Historically, indium’s primary commercial application was in the consumer electronics sector. Refiners used the metal to produce indium tin oxide (ITO) thin films, which serve as the transparent, electrically conductive layers inside liquid crystal displays (LCDs) and touchscreen panels for smartphones and televisions.
It was also used to manufacture low-temperature, lead-free solder alloys. However, the rapid expansion of generative artificial intelligence has completely transformed the metal’s economic profile, turning it into an indispensable component of high-speed optical communications.
Key Components of Indium’s Role in Next-Generation Tech
The physical construction and operational maintenance of modern AI data centers rely on several critical technical components:
- Indium Phosphide (InP) Substrates: The foundational compound semiconductor wafers used to manufacture high-speed photonic chips and optical transceivers.
- High-Speed Optical Communications: Directing lasers and light signals inside AI data centers to transmit gigabytes of data between GPU clusters in microseconds.
- Low-Temperature Solder Alloys: Providing highly reliable, stress-tolerant thermal interface materials for advanced packaging of massive microprocessors.
- Critical Mineral Watchlists: The official designations by Western security organizations flagging indium’s extreme supply risk.
- Bilateral Export Control Registers: The national security databases used by regulators to monitor, limit, and approve cross-border mineral flows.
The Silicon Chokepoint: Why Indium Phosphide is the Heart of AI Data Centers
The primary reason why indium is so vital to the artificial intelligence boom is its role in manufacturing indium phosphide (InP) substrates. To run complex, multi-agent AI models, data center developers must connect tens of thousands of high-performance GPUs in massive parallel computing clusters.
But as these clusters grow, traditional copper cables can no longer transmit data fast enough over long distances, creating a severe latency bottleneck that slows down the entire system.
To solve this latency issue, developers rely on optical interconnects—systems that convert electrical signals into light beams using high-speed lasers, transmitting data across the data center through fiber-optic cables at the speed of light.

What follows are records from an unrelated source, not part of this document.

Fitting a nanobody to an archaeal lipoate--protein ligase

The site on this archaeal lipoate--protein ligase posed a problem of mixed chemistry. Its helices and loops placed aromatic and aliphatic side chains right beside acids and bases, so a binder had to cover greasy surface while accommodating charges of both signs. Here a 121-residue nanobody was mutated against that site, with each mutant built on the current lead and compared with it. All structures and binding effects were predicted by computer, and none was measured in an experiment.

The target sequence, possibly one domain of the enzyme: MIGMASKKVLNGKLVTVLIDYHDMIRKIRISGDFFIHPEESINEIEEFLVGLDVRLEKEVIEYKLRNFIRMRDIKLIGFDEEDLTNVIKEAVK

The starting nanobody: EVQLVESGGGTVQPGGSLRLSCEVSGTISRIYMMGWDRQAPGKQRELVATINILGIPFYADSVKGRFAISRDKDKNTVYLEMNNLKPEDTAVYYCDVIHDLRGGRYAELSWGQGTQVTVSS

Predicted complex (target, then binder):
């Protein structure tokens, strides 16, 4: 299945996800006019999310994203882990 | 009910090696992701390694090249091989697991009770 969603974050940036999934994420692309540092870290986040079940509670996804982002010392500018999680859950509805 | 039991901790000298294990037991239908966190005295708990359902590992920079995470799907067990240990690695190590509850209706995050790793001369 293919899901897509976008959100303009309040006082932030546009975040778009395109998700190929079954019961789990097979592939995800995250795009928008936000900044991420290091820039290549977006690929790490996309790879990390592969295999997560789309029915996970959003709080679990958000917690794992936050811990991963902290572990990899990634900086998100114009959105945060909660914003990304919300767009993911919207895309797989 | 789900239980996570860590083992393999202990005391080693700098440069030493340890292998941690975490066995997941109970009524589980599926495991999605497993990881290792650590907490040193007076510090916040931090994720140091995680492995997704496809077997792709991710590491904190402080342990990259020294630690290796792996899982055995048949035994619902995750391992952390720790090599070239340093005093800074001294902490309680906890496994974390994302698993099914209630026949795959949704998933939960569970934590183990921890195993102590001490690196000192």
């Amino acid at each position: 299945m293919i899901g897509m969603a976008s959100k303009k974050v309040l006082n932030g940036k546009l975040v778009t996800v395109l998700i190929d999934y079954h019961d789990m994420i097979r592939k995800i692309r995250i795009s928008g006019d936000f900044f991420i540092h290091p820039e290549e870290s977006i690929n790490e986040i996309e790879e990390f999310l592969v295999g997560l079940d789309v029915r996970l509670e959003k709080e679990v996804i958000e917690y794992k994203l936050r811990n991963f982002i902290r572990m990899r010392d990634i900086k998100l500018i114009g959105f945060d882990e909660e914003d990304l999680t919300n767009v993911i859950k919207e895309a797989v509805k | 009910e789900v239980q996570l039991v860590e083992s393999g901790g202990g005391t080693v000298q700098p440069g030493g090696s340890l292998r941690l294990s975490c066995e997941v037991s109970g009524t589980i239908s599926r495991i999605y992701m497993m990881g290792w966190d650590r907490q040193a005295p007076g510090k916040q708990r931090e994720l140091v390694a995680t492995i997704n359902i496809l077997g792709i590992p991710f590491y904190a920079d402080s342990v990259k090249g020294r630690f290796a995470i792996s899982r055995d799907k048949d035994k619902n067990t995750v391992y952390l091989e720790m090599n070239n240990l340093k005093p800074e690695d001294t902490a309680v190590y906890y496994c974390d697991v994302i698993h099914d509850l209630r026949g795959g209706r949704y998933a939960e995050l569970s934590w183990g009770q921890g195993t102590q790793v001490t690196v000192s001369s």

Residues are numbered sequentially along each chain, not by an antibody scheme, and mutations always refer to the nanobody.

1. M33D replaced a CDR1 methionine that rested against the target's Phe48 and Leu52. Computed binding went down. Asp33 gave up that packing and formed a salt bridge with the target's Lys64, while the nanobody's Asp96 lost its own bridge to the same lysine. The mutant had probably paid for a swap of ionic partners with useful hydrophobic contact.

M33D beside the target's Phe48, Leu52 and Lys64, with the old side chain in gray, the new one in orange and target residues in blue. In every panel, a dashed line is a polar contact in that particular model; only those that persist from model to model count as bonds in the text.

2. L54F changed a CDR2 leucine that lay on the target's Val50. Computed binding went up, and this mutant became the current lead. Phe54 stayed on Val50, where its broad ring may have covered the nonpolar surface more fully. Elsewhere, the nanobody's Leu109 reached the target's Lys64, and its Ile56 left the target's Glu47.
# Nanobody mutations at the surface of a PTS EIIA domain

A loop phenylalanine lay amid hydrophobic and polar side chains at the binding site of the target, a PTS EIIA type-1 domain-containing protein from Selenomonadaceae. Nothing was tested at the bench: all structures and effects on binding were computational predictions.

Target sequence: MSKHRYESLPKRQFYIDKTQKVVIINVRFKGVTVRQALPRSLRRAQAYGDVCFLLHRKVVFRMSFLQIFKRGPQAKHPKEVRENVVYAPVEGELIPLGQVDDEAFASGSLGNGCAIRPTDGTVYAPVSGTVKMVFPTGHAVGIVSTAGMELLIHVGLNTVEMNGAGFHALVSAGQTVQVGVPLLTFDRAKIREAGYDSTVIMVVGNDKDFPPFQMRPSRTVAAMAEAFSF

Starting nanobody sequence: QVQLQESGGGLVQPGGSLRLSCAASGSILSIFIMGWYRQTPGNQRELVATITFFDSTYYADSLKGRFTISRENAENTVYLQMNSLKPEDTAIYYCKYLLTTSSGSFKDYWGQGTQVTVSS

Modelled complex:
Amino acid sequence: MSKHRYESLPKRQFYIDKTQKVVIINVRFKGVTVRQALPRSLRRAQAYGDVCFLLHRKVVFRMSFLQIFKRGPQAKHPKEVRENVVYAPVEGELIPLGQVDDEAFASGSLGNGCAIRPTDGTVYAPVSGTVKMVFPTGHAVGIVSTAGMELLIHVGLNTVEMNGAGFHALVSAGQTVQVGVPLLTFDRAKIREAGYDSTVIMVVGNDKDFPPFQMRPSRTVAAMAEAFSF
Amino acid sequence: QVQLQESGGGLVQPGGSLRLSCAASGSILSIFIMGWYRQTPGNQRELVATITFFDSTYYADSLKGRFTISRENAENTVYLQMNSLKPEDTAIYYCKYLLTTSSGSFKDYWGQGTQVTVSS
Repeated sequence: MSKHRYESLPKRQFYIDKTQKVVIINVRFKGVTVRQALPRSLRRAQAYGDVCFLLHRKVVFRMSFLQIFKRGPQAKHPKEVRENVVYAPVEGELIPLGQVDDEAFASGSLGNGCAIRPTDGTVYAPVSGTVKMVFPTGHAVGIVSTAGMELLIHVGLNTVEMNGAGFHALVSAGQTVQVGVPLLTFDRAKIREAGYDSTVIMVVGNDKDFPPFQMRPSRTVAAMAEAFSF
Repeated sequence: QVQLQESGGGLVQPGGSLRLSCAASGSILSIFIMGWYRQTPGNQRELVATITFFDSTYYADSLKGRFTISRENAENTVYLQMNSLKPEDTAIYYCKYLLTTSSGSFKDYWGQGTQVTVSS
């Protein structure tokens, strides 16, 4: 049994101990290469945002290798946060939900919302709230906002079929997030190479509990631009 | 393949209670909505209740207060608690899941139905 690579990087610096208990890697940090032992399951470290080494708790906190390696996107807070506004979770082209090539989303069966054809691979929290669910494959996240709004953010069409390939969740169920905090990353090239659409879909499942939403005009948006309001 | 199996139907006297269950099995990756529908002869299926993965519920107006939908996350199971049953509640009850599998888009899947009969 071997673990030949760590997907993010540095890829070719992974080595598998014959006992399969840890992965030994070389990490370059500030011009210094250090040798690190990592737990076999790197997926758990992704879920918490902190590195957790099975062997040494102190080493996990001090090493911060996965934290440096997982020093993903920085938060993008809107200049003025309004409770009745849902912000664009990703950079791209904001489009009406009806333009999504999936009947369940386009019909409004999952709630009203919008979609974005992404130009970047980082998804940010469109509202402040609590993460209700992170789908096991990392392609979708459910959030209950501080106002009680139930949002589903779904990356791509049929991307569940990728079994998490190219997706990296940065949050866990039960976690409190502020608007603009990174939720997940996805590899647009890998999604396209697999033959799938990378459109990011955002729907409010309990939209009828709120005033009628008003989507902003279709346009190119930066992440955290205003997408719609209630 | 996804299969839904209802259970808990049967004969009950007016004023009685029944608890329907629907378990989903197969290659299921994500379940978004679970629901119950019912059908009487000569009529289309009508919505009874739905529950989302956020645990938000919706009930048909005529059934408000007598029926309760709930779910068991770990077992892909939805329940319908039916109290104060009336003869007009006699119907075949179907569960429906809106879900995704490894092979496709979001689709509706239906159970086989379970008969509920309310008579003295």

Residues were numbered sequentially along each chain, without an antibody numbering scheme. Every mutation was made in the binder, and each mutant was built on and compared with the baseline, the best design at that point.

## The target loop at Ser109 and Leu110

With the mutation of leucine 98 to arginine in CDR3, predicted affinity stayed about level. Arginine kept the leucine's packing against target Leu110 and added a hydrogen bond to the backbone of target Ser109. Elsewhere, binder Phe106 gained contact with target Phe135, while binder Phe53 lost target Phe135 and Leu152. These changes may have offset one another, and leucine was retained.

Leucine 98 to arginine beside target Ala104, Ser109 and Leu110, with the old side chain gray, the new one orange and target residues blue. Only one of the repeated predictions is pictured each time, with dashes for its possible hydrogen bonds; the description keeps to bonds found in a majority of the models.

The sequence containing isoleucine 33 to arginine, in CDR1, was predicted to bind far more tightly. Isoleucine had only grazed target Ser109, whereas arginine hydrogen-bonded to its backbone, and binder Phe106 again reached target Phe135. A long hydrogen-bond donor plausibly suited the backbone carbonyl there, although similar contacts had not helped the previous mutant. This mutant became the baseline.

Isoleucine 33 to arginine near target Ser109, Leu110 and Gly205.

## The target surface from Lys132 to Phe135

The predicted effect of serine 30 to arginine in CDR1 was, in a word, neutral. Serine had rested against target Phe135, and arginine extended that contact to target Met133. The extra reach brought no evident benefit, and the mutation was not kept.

Indium phosphide is the irreplaceable semiconductor material used to manufacture these high-speed lasers, photodetectors, and photonic integrated circuits (PICs).
InP-based transceivers can handle data transmission speeds exceeding 800 Gbps and 1.6 Tbps, making them the absolute lifeblood of the global AI hardware boom.

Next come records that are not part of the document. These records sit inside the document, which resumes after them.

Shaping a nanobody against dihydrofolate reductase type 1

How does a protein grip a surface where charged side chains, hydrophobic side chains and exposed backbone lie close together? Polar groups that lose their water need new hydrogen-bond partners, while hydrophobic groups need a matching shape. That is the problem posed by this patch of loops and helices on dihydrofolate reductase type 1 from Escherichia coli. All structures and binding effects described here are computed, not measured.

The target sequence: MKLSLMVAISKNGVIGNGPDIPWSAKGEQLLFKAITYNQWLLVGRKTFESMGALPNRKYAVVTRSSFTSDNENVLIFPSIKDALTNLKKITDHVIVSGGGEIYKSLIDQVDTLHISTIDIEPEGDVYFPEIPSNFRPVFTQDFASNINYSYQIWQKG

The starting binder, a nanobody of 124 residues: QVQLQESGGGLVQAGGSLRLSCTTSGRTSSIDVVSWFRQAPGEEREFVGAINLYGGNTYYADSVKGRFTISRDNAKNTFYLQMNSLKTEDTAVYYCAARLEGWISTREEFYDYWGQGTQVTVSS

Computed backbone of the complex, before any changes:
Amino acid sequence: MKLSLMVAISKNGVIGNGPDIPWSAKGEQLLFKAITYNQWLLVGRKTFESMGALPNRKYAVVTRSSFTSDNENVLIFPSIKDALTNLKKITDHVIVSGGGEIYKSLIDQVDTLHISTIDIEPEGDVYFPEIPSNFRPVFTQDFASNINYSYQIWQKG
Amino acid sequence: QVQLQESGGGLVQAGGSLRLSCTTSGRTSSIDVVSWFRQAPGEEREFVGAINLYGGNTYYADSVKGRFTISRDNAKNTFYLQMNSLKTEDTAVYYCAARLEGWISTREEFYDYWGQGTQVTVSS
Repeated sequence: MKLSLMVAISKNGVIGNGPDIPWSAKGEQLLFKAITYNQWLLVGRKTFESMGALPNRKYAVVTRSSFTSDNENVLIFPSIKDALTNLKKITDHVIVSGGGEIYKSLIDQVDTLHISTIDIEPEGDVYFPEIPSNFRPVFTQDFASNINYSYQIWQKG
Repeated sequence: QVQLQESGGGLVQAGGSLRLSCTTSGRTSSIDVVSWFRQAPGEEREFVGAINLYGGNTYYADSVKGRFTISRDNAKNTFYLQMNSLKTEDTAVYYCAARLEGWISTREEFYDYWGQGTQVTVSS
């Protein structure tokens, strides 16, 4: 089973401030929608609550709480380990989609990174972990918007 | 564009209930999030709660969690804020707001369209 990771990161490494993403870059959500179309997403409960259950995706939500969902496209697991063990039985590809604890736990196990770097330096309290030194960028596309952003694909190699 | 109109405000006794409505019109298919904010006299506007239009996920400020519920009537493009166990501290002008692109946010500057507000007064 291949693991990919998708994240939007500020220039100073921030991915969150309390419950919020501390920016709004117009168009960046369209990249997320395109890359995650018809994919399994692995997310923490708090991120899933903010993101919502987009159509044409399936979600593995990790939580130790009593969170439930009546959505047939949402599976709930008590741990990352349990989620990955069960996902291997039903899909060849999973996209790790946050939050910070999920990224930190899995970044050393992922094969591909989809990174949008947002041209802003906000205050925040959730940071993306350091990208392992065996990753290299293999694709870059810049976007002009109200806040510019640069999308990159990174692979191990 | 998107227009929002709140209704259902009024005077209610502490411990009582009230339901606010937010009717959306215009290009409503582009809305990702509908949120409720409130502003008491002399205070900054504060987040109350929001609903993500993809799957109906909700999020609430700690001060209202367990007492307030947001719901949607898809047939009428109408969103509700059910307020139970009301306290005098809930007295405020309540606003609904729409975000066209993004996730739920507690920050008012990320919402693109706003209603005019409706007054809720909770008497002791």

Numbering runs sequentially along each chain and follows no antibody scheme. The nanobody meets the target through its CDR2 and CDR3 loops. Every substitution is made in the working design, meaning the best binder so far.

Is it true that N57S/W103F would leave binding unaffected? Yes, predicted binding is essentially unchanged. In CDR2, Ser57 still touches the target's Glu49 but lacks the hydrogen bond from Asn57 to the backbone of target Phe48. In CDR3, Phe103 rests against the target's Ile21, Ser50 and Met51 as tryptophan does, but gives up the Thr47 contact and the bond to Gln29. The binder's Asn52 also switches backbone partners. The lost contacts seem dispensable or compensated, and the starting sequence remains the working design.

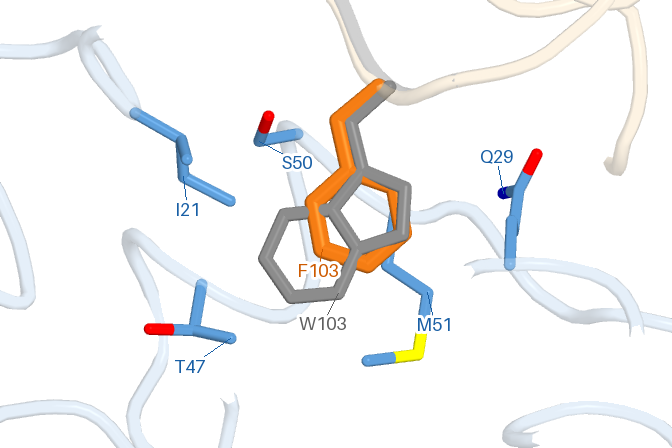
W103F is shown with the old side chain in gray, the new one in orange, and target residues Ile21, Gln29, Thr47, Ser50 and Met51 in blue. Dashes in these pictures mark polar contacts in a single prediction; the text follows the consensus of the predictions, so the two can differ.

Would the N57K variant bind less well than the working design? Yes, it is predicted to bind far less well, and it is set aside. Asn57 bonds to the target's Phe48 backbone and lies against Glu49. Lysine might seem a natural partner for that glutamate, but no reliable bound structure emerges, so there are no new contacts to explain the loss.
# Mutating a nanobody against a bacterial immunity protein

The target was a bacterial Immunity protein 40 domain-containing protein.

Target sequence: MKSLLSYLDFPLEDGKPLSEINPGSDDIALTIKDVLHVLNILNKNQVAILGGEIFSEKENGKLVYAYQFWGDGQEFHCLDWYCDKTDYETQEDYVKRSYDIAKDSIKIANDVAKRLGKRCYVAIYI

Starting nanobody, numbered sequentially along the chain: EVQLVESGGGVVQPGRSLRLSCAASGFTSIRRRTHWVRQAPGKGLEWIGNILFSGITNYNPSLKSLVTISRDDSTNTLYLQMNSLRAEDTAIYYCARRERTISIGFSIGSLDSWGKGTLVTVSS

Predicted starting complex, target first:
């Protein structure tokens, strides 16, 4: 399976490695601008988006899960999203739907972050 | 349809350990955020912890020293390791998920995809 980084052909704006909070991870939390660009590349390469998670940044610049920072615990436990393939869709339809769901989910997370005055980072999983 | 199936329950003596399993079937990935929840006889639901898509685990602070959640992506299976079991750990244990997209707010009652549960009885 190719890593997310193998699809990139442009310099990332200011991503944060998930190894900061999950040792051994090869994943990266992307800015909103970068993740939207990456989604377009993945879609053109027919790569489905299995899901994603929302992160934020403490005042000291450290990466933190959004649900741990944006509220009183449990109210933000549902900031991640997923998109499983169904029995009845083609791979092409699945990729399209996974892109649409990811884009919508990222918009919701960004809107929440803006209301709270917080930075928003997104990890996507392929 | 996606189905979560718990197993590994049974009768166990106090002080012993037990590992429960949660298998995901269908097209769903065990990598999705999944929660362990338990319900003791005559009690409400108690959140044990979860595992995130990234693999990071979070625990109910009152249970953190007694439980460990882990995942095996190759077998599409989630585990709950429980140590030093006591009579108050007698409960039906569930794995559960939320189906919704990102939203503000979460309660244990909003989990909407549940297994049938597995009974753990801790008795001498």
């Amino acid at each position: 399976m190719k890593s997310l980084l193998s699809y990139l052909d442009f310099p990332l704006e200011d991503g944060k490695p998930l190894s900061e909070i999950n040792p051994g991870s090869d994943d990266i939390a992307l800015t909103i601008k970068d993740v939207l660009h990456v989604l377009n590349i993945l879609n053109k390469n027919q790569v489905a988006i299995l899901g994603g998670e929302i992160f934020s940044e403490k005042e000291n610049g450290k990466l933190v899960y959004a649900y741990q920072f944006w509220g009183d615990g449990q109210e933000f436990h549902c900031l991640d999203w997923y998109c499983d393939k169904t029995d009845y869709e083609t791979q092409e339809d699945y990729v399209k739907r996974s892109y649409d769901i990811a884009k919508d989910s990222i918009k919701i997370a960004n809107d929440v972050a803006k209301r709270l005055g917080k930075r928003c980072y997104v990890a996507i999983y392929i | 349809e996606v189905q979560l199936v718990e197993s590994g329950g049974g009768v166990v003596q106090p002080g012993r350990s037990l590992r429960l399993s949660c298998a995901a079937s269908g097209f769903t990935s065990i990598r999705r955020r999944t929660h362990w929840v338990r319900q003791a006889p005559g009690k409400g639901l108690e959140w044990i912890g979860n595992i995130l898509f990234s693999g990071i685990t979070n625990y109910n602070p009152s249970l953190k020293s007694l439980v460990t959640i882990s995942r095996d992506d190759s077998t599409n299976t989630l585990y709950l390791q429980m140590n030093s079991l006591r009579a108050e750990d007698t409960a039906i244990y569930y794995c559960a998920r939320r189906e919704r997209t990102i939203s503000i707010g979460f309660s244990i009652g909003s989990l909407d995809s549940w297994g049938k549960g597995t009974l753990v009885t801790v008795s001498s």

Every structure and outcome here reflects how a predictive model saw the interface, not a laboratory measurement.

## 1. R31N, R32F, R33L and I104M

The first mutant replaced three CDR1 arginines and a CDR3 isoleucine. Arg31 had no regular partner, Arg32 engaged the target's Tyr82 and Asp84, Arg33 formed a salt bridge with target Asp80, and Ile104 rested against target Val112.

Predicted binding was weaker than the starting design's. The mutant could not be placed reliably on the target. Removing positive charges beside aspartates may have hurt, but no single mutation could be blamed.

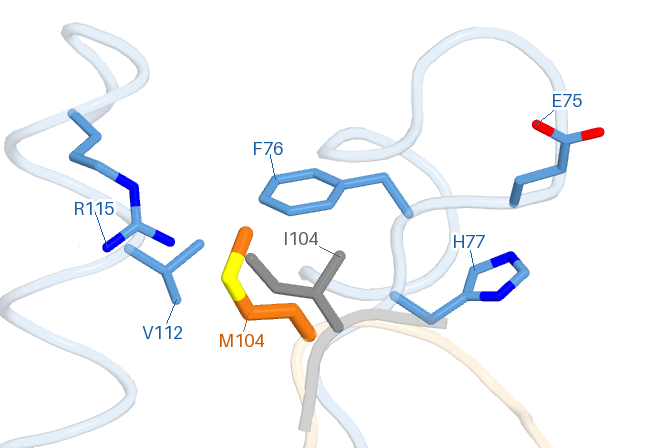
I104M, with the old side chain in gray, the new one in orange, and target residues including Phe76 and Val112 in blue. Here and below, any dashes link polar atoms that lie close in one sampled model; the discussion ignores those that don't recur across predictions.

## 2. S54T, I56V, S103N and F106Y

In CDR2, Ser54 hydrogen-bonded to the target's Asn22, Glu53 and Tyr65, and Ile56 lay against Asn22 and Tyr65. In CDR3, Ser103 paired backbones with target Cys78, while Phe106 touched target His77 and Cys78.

When Beijing officially placed indium phosphide on its export control register in February 2025, it dealt a massive blow to the optical communications market, causing prices for specialized wafers to surge.
Now, by tightening its customs checks on the raw indium metal needed to synthesize these InP substrates, China is targeting the very roots of the Western technology supply chain, demonstrating its ability to throttle the manufacturing of next-generation AI hardware.

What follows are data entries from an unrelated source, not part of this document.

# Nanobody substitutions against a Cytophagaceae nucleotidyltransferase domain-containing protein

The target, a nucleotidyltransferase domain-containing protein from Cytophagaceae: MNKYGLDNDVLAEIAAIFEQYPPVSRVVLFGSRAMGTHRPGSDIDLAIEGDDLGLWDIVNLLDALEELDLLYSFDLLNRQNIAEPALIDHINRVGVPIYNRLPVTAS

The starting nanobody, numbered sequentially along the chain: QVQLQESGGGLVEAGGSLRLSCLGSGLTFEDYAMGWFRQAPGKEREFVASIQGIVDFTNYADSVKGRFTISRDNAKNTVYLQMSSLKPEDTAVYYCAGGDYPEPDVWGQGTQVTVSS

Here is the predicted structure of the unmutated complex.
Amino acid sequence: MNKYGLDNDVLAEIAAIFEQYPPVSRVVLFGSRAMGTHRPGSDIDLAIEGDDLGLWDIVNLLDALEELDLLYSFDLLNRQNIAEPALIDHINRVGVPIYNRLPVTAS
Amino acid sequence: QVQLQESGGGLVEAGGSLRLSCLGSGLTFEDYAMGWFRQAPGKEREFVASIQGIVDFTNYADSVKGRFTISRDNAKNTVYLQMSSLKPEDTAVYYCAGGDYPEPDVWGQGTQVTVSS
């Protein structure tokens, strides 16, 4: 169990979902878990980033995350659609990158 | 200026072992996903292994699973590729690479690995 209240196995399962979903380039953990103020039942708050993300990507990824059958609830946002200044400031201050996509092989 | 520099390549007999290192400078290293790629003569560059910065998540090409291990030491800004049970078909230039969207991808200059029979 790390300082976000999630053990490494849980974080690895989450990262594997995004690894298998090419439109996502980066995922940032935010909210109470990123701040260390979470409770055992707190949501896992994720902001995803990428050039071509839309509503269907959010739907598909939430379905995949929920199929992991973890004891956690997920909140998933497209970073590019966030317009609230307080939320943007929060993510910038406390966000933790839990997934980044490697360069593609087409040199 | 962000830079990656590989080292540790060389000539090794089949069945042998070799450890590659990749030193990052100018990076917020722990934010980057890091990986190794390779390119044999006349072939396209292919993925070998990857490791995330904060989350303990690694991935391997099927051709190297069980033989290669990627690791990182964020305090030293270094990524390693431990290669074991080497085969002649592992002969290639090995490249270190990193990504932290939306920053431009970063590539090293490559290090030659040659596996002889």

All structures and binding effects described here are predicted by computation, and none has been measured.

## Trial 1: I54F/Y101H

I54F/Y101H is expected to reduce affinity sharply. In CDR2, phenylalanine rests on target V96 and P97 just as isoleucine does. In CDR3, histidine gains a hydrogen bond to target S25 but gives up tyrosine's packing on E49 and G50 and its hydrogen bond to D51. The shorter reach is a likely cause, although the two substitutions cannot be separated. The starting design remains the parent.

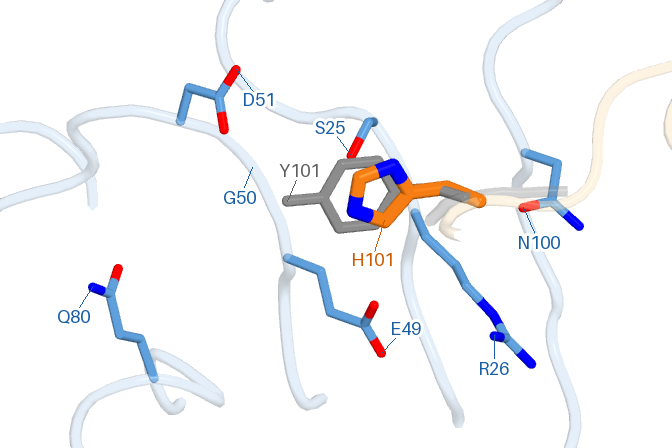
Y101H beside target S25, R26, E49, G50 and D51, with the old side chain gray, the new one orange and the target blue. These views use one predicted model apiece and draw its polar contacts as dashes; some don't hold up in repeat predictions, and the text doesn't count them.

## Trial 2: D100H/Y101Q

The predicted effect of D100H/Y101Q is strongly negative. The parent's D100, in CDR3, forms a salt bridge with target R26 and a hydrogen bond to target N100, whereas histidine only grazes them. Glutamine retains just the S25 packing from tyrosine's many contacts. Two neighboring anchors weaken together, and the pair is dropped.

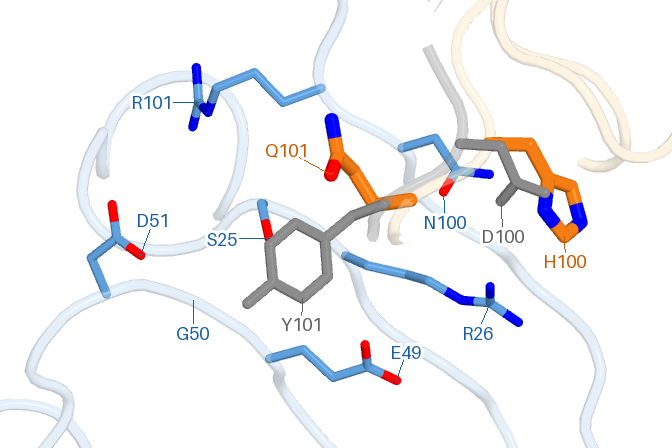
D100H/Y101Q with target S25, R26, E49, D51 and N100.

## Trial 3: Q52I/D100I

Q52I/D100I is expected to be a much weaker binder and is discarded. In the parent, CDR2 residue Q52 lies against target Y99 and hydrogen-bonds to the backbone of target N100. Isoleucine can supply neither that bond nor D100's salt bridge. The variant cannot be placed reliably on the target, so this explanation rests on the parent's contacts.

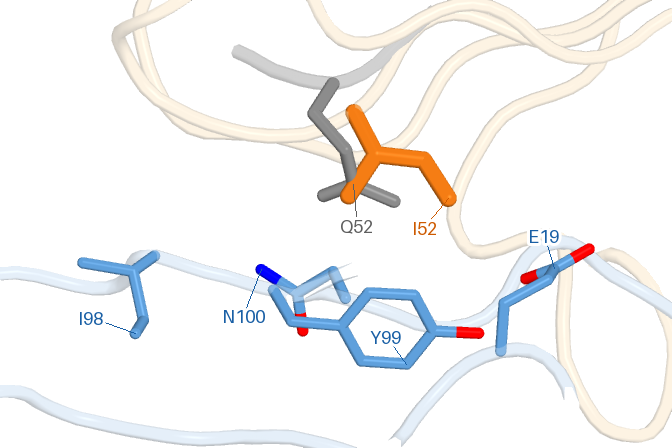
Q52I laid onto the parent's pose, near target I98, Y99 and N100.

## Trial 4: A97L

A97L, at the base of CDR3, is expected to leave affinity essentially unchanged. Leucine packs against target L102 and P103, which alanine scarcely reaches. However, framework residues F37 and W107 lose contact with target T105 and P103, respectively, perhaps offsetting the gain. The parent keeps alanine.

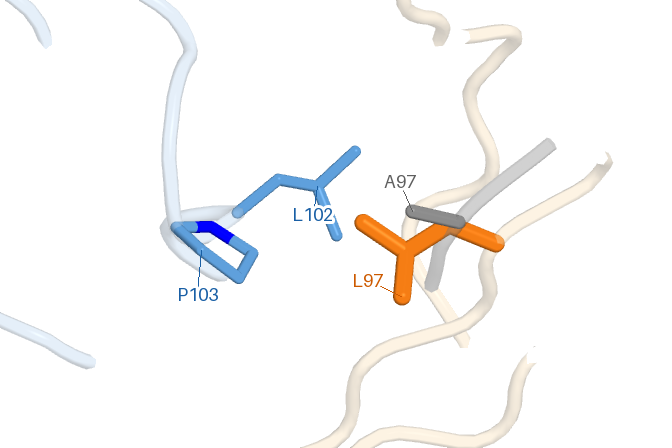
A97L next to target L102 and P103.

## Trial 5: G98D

Analyzing the Tightened Export Checks on the Ground
The operational impact of this increased customs scrutiny is already being felt by international buyers on the ground, who report that the process of securing refined indium metal from China has become highly challenging.
For the first time, a major European buyer of indium metal was asked by Chinese customs officials to disclose highly sensitive information regarding their end users, including their physical locations and specific commercial applications. This level of due diligence mimics the restrictive measures typically reserved for formal, state-controlled export registers, allowing the Chinese government to track exactly where its minerals are being deployed.
At the same time, a major North American buyer reported that customs clearances, which previously took less than 24 hours under standard trading procedures, have stretched into several days due to aggressive paperwork audits. The buyer described the current operational atmosphere as incredibly “tense,” noting that even minor clerical errors in customs documents can now result in shipping delays.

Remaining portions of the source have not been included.